No offenses detected
No stale violations detected

The main challenge that we have:

  • Modularizing business logic only: since we have only included business logic inside our packages, and we have references to Rails models and jobs inside them, this violates Packwerk boundary checks; there are 2 obvious solutions: 
    1. Remove the references and use dependency injection
    2. Move these Rails models and jobs inside the packages

We still haven’t decided which solution works best for us, but I am personally more inclined to the second approach.

Initial impressions and feedback

We had defined criteria to evaluate the success of this experiment with a focus on five areas: Learning curve, Developer experience, Maintainability, Integration, and Community support. We started gathering feedback right after implementation and after a couple of teammates from each of the 3 teams had the chance to learn and work with this approach.
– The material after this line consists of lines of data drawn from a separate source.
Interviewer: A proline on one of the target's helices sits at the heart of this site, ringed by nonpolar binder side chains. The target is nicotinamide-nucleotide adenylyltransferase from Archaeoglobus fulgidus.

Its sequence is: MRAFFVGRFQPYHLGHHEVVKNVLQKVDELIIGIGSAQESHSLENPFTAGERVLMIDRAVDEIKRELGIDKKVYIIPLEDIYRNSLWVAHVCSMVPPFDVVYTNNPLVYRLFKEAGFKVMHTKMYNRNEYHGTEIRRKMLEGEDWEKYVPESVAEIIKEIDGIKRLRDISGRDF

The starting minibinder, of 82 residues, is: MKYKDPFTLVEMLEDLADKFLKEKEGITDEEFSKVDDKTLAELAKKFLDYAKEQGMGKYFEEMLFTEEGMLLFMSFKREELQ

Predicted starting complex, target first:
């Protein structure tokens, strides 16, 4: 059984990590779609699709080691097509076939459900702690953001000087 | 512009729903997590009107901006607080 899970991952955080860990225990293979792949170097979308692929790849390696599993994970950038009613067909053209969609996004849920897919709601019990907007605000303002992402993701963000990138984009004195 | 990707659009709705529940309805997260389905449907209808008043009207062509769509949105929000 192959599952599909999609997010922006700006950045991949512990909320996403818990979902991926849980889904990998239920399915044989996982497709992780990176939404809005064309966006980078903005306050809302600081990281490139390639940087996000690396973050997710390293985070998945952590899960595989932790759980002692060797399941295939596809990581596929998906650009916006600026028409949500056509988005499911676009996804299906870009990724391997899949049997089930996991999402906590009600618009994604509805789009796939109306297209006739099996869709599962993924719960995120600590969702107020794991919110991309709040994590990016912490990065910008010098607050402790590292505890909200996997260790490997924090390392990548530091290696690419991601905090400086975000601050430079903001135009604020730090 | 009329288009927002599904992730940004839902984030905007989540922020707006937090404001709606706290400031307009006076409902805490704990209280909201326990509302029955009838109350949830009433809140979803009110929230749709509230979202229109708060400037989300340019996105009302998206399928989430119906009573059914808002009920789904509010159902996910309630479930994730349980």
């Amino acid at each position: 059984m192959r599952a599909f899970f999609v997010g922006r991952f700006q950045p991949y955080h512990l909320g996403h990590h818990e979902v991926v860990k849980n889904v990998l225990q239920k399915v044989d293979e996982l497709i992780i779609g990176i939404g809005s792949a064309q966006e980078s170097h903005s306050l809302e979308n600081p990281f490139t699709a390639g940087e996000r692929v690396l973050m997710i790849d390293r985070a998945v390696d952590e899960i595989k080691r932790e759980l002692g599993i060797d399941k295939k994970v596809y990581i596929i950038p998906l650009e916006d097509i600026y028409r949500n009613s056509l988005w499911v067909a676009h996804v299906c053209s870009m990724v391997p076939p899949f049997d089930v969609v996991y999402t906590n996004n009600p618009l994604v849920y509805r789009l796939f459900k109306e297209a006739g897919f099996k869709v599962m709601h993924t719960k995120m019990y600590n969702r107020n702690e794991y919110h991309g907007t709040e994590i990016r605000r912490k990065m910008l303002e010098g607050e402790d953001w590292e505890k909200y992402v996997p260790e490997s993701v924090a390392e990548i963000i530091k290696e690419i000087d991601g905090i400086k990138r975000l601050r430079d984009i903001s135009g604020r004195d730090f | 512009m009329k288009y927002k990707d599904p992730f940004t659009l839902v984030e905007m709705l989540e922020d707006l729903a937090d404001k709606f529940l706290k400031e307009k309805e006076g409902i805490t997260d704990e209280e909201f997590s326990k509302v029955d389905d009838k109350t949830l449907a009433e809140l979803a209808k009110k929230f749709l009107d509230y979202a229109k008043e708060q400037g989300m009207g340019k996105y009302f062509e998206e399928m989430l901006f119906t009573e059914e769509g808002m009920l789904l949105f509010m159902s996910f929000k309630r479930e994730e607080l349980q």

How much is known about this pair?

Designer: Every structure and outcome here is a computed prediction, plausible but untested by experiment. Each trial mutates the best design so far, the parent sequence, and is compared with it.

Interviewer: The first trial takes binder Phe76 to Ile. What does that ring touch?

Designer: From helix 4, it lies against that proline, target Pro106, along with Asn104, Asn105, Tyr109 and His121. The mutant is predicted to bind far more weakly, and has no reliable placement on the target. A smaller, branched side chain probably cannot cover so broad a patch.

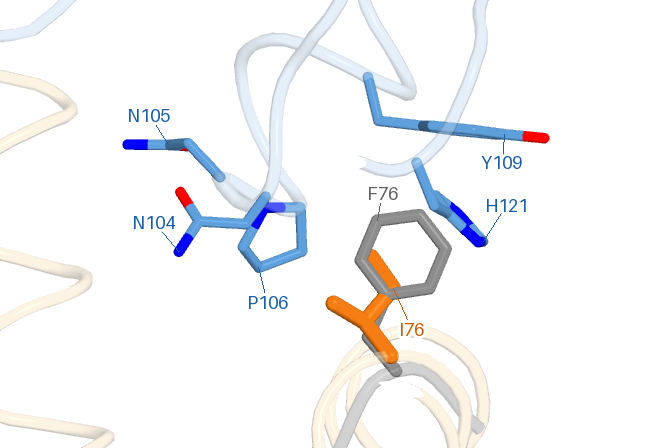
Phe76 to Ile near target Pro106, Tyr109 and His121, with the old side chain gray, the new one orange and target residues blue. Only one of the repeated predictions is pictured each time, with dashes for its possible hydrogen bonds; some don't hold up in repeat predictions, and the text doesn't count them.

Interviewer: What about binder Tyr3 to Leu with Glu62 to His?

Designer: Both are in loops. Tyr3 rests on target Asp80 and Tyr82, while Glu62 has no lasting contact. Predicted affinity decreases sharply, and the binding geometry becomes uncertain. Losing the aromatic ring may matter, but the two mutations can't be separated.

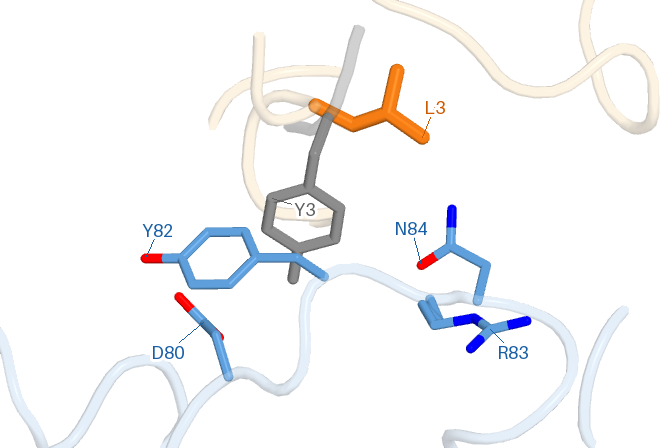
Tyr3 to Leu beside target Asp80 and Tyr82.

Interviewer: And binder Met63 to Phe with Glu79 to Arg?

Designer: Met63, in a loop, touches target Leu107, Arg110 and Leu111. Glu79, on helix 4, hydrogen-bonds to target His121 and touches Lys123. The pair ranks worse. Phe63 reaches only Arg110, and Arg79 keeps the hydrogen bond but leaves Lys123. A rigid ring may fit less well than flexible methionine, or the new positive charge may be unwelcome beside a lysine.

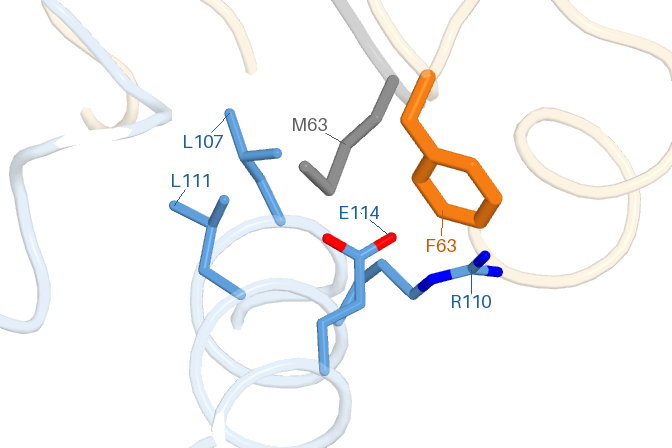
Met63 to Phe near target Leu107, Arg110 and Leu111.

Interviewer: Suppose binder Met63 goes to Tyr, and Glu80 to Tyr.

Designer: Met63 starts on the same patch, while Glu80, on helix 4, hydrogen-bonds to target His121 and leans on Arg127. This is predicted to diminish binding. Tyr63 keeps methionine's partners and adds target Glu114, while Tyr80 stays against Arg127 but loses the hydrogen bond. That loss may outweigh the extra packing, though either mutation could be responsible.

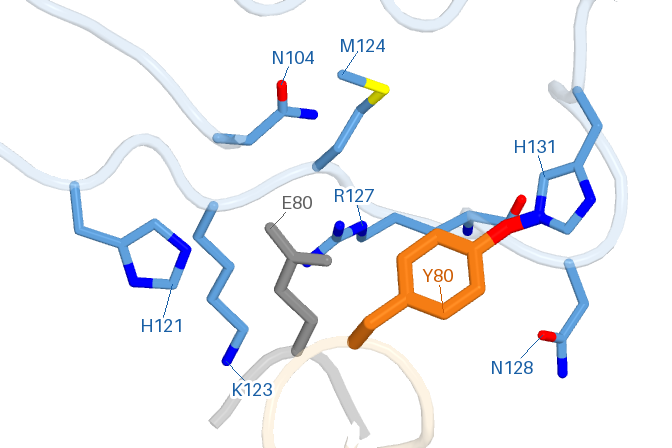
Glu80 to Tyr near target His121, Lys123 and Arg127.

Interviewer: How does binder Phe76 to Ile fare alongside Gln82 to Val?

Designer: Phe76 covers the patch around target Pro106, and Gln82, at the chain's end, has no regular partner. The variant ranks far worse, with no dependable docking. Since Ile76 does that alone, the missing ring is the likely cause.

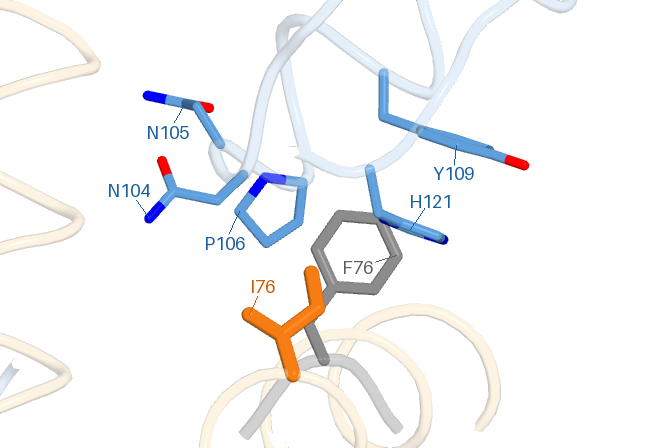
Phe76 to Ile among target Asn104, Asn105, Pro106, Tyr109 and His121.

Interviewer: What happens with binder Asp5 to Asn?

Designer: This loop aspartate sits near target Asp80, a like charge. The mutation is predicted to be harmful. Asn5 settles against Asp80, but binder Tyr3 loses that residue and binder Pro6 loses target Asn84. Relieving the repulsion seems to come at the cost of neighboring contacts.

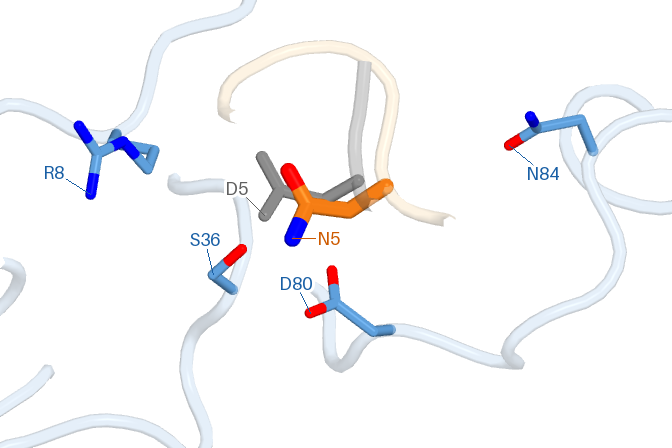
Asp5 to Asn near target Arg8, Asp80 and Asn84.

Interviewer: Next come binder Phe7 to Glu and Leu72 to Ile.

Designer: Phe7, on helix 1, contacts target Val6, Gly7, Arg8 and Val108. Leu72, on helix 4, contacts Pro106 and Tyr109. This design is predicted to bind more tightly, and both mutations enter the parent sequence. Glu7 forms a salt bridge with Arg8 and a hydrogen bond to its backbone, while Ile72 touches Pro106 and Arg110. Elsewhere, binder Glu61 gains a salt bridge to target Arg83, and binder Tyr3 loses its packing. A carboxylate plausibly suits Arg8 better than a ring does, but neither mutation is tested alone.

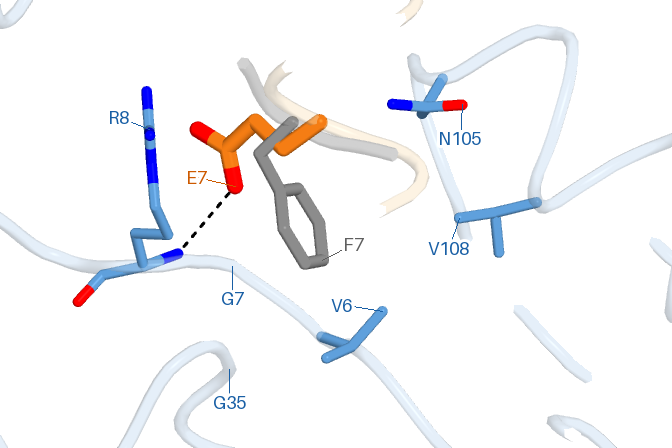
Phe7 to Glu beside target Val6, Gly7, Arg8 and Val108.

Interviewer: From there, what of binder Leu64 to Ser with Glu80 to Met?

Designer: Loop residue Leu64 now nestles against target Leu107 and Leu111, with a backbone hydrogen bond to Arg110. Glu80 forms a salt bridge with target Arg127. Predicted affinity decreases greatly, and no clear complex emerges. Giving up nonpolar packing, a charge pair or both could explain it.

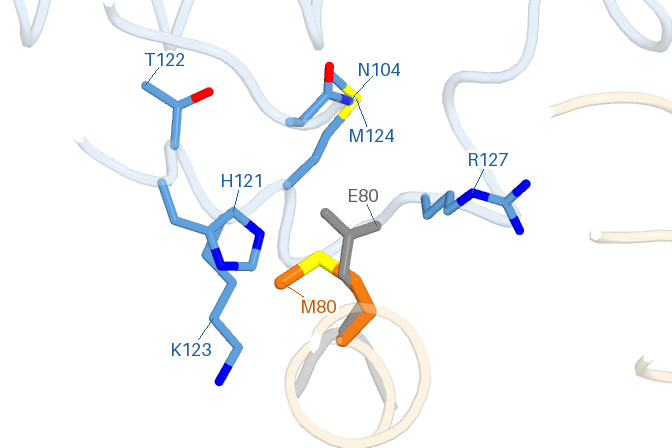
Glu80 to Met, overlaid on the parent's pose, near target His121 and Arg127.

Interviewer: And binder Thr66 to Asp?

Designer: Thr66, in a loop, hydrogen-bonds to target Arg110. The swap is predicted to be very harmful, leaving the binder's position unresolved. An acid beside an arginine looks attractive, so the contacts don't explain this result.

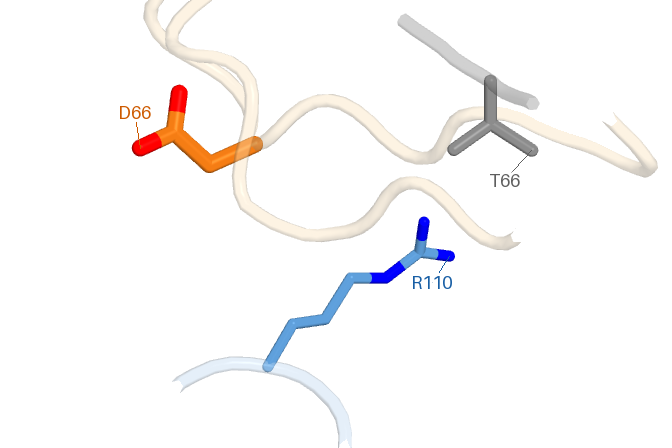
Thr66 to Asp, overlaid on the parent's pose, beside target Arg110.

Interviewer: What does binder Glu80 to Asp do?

Initial impressions and feedback from the team were very positive. Almost everyone agreed that they see the benefits of this approach and that they wish to continue working with it. The majority of people also reported that it took them only a few hours to a few days to understand and contribute to this approach.

The team also reported that modularization with Packwerk caused a slowdown in terms of development speed, however, most people agreed that the benefits outweigh the slowdown, and edge cases were rarely encountered.

Opinions were mixed when it came to testing; as we don’t include specs in the packages, we often had to tell Packwerk to ignore these files, and fixing this is still one of the challenges that we currently face. Feedback from the team was clear about this point; when asked about the impact of modularization and Packwerk on testing, they responded: 

The way we implement modularization only for services creates the need to sometimes bypass packwerk”

“rather a negative impact as I haven’t found a nice way to combine it with rails MVC pattern”

Mostly, this approach didn’t have much impact on testing.

People also agreed that Packwerk integrates well with our current tools (e.g. code editors, GitHub Actions) for the most part, and they can find answers and documentation somewhat easily.

Next steps

We’ll continue gathering feedback from the team, and the next step for us will be to modularize more parts of our codebase. We have identified some candidates and will incrementally turn them into packages. We’ll also address the challenges we have by experimenting with one of the approaches mentioned above. 

Our Rails monolith is growing and changing every day, and it’s quite important to keep it steadily and swiftly maintained, and it’s easier to achieve that when changes are contained in packages. This is a progressive step towards maintainability and scalability.